Ringgit ends week lower as Fed rate cut lifts greenback

Ringgit ends week lower as Fed rate cut lifts greenback

The ringgit is expected to gain further traction if investors sense the Federal Reserve is behind the curve, says analyst.

KUALA LUMPUR:
The ringgit ended the week lower, retreating from its recent rally as the US dollar strengthened following the Federal Reserve’s (Fed) move to cut its interest rate, an economist said.

Bank Muamalat Malaysia Bhd chief economist Afzanizam Abdul Rashid said the ringgit has breached the 4.20 psychological threshold, indicating that the recent rally may be short-lived as the Fed maintains a cautious stance on monetary easing.

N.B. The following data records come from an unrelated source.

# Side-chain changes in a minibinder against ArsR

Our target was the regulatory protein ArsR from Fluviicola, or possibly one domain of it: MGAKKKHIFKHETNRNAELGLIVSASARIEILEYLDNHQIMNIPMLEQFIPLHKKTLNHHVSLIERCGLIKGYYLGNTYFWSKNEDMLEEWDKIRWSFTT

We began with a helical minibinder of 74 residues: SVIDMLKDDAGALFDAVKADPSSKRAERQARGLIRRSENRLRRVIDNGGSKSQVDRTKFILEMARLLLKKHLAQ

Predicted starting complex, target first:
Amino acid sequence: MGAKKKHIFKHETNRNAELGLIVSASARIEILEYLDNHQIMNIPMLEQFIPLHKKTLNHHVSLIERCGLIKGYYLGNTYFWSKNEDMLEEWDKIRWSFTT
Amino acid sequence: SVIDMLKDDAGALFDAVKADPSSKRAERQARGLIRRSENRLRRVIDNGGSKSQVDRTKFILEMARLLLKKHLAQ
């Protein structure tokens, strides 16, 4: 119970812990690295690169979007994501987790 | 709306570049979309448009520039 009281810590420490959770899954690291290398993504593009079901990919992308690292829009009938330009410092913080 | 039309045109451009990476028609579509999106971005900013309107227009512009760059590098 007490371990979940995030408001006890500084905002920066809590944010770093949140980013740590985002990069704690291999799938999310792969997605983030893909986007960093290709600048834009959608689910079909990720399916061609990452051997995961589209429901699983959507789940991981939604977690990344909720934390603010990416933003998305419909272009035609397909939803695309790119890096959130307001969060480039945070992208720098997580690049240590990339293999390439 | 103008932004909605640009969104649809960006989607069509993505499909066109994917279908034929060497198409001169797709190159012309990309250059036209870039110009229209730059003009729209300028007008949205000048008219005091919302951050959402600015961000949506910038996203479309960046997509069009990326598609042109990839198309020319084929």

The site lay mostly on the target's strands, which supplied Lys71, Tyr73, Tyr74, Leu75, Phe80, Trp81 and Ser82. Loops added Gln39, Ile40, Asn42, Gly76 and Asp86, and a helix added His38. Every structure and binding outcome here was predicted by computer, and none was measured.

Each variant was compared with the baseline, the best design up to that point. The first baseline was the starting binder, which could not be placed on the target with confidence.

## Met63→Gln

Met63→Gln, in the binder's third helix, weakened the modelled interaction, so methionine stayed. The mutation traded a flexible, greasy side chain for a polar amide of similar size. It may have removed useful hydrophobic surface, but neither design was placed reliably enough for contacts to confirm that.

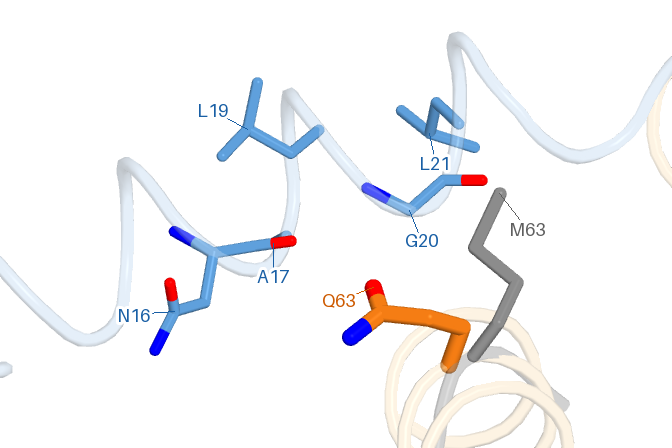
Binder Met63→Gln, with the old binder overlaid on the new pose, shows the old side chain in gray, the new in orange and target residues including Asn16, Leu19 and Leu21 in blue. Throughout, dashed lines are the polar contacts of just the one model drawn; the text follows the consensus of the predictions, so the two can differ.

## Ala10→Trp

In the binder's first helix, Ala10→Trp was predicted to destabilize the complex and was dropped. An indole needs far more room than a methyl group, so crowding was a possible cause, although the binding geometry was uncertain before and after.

“The RM4.20 level per dollar appears to be a key psychological point, which the ringgit may intermittently surpass when expectations of a US rate cut intensify.

“We foresee emerging market currencies, including the ringgit, would gain further traction if traders and investors sense that the Fed could be behind the curve,” he told Bernama.

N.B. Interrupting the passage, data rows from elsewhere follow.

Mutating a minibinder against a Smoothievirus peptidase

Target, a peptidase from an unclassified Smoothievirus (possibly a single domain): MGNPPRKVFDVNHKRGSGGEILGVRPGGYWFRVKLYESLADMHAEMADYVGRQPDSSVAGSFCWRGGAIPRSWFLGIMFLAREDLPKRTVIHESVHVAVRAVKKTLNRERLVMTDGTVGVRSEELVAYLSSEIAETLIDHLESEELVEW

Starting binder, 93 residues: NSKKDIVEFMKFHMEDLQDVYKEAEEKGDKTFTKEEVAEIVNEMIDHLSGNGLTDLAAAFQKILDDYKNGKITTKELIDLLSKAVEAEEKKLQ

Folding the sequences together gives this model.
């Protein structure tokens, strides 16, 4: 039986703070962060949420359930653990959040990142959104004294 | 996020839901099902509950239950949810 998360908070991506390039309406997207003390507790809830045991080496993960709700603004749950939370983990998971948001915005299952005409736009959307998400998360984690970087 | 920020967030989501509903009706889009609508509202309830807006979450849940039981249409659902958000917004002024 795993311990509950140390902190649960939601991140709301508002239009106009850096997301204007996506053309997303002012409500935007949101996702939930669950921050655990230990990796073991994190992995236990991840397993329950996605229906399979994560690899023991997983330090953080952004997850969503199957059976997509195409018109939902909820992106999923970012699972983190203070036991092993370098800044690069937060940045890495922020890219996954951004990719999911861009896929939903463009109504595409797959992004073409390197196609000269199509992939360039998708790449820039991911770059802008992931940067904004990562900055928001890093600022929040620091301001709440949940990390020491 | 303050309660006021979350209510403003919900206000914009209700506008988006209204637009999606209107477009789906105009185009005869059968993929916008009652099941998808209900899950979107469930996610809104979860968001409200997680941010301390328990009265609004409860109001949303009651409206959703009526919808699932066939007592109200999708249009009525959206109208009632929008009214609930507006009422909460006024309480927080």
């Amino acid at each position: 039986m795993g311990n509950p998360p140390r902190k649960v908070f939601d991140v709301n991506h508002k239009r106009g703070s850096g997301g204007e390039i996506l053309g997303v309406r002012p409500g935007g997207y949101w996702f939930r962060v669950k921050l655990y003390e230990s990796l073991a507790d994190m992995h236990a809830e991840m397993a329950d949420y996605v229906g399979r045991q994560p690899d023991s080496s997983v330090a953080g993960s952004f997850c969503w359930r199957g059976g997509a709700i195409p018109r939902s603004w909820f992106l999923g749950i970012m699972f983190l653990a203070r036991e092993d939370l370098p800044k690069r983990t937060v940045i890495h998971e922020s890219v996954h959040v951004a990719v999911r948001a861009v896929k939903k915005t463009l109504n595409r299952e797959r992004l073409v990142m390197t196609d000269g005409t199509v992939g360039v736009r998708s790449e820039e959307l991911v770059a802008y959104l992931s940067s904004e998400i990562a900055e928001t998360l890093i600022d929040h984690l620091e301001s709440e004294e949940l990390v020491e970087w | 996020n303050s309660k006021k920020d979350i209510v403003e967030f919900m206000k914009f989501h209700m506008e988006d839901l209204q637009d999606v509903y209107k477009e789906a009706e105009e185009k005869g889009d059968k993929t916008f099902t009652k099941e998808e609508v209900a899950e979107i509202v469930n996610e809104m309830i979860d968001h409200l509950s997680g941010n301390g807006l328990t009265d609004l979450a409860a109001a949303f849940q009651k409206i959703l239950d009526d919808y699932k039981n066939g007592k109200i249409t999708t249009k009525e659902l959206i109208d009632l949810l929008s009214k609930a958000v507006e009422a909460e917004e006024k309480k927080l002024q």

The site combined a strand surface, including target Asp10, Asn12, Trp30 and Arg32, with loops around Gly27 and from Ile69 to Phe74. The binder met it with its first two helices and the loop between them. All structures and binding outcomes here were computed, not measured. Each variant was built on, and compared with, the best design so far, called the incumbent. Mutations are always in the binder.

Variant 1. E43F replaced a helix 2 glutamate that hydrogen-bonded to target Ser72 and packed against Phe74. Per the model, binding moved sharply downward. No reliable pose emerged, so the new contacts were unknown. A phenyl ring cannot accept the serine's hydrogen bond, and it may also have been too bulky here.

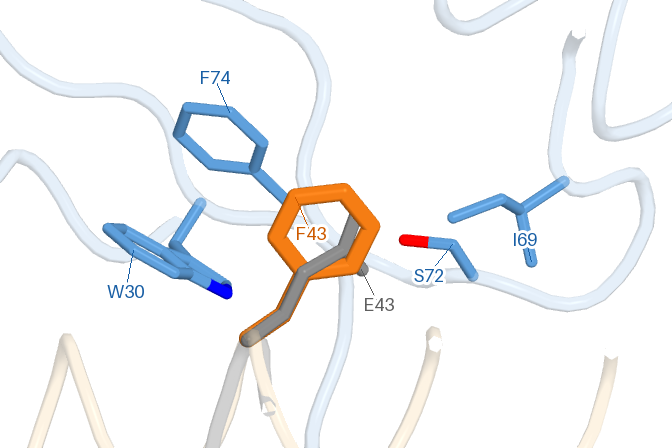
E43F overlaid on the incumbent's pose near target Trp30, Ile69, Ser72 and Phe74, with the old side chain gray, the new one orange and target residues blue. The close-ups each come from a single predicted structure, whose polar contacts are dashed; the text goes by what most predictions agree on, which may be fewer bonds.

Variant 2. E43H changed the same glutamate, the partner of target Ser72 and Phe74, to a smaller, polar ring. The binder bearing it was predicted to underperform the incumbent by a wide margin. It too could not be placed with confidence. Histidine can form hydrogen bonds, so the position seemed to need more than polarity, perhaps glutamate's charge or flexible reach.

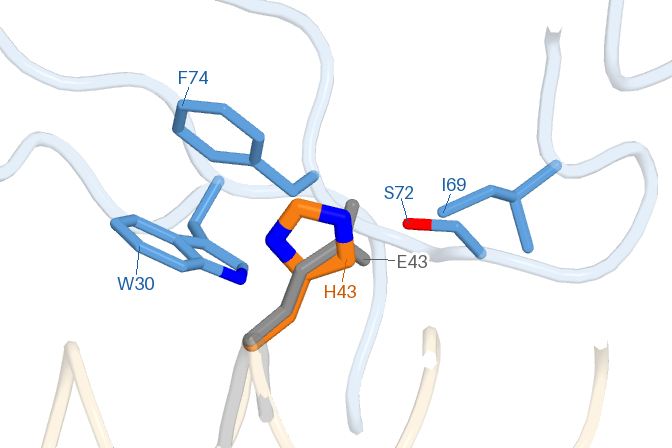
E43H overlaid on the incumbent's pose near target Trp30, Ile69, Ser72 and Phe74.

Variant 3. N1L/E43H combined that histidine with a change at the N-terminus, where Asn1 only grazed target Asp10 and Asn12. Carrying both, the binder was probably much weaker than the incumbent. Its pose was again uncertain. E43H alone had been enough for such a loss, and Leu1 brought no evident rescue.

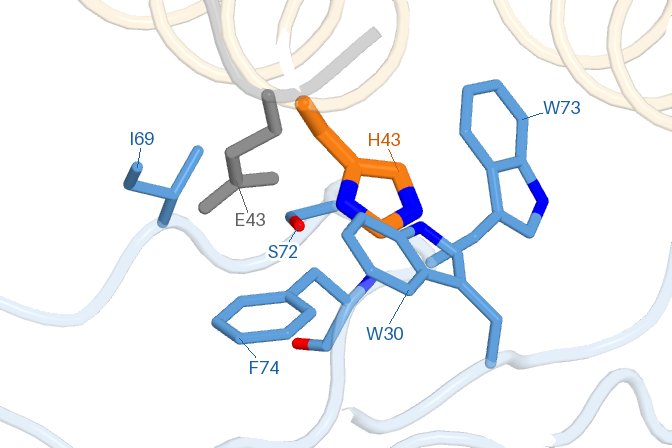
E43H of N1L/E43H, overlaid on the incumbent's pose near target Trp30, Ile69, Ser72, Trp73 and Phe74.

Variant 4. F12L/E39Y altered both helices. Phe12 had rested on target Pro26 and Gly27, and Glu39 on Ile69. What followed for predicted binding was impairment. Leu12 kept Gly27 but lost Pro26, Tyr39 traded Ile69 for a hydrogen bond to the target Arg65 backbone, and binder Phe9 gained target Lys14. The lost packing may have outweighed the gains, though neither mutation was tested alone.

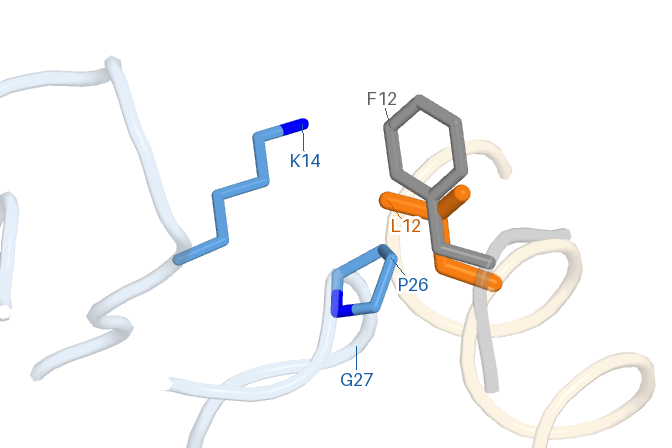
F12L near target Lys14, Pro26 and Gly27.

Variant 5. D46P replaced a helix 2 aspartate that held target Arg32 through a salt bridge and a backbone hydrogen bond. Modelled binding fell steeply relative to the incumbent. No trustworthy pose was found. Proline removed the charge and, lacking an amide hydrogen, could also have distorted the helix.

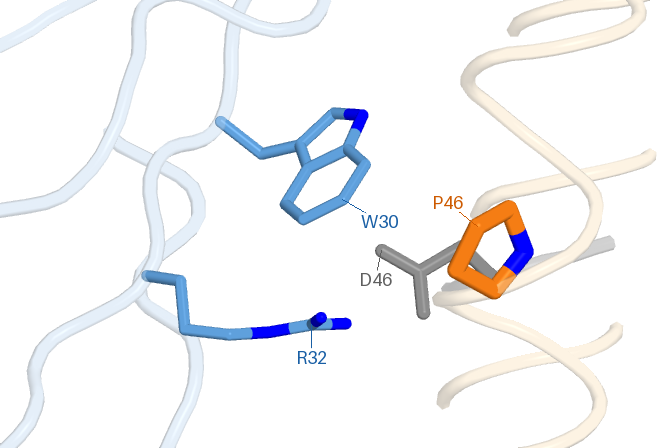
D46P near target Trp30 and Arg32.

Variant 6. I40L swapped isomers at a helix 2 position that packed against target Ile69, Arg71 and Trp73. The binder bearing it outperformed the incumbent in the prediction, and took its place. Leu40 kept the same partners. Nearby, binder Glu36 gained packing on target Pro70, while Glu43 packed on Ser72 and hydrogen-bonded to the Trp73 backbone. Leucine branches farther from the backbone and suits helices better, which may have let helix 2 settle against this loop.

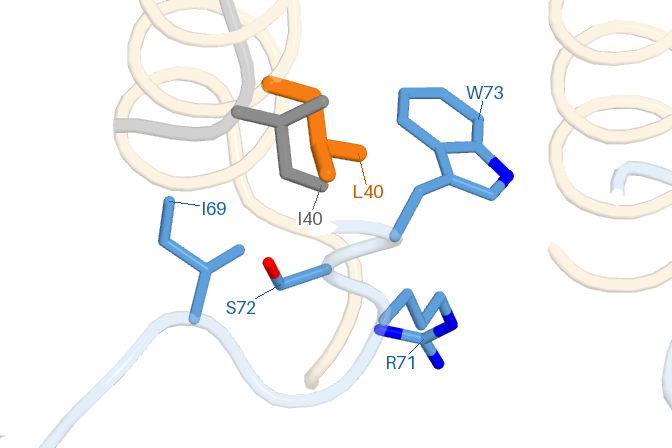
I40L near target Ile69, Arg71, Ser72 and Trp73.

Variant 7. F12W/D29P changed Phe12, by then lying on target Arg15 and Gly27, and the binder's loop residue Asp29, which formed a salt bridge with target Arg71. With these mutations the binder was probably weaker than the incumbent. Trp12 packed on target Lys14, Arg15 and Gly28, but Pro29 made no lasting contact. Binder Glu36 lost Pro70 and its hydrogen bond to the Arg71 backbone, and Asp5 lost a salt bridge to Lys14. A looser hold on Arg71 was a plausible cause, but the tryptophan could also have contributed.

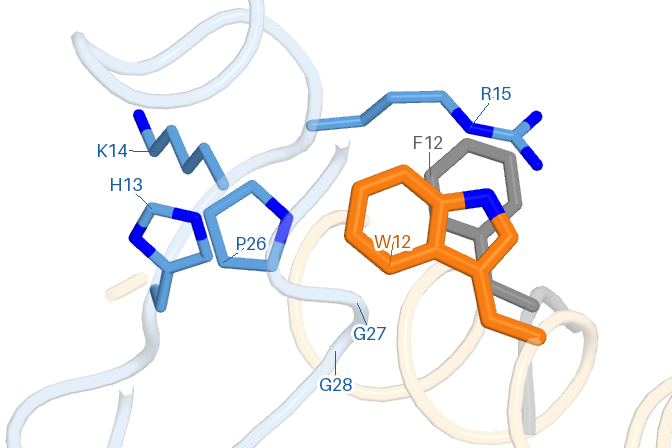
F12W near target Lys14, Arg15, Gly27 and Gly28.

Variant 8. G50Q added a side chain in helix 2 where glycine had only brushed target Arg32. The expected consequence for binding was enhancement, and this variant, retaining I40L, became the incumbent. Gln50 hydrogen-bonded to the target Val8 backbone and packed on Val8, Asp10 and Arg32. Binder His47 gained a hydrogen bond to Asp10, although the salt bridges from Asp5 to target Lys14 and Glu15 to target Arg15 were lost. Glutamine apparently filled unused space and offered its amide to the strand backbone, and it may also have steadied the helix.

At 6pm, the local note stood at 4.2040/4.2115 against the US dollar, down from yesterday’s close of 4.1945/4.1995.

At the close, the ringgit traded higher against major currencies.

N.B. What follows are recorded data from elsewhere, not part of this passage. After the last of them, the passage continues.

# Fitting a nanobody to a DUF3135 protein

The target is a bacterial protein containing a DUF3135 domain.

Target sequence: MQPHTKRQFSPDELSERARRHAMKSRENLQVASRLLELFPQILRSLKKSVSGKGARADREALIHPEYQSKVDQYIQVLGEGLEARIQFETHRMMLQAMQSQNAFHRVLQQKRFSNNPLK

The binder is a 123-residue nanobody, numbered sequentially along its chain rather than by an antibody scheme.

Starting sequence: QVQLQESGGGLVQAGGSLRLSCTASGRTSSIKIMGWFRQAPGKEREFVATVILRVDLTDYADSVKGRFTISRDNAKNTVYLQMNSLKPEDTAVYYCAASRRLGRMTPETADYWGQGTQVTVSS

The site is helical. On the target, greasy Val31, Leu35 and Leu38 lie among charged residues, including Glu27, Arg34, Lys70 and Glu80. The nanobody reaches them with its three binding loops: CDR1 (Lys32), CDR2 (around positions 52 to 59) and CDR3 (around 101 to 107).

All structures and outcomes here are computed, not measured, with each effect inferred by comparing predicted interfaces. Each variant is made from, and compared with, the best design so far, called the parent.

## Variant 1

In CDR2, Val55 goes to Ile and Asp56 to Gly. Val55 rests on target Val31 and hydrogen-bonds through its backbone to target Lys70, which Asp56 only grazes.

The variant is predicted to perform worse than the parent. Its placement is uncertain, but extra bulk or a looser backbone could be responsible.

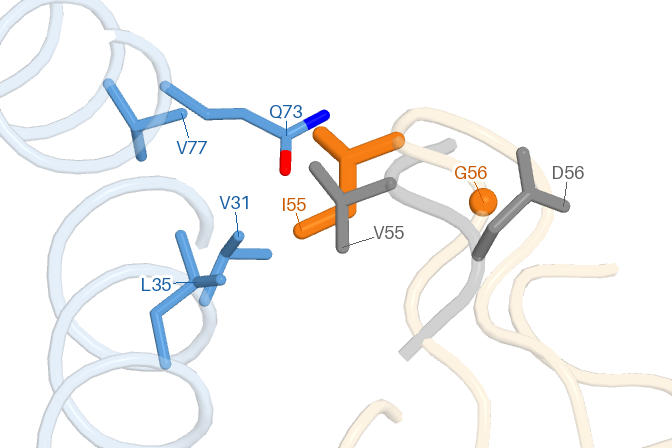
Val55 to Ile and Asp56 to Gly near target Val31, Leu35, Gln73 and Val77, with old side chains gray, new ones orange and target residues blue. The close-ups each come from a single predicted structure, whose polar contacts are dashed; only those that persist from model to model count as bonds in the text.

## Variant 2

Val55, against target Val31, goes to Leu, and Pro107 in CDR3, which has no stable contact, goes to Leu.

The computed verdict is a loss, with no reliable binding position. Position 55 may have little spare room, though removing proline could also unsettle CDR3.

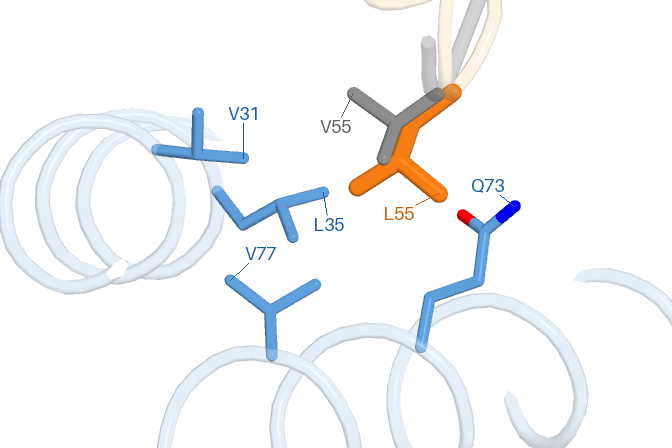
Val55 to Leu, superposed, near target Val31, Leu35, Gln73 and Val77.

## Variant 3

It strengthened versus the Japanese yen at 2.8419/2.8471 from 2.8484/2.8520, improved to 5.6775/5.6876 against the British pound from 5.7238/5.7306 yesterday and gained vis-à-vis the euro to 4.9447/4.9536 from 4.9654/4.9714 previously.

Meanwhile, the local note traded mixed against Asean currencies.

It appreciated against the Singapore dollar at 3.2744/3.2805 from 3.2800/3.2842 yesterday and rose to 253.2/253.8 against the Indonesian rupiah from 253.7/254.2 previously.

However, it depreciated against the Thai baht at 13.1973/13.2271 from 13.1903/13.2114 yesterday, and declined vis-a-vis the Philippine peso to 7.36/7.38 compared with yesterday’s close of 7.35/7.36.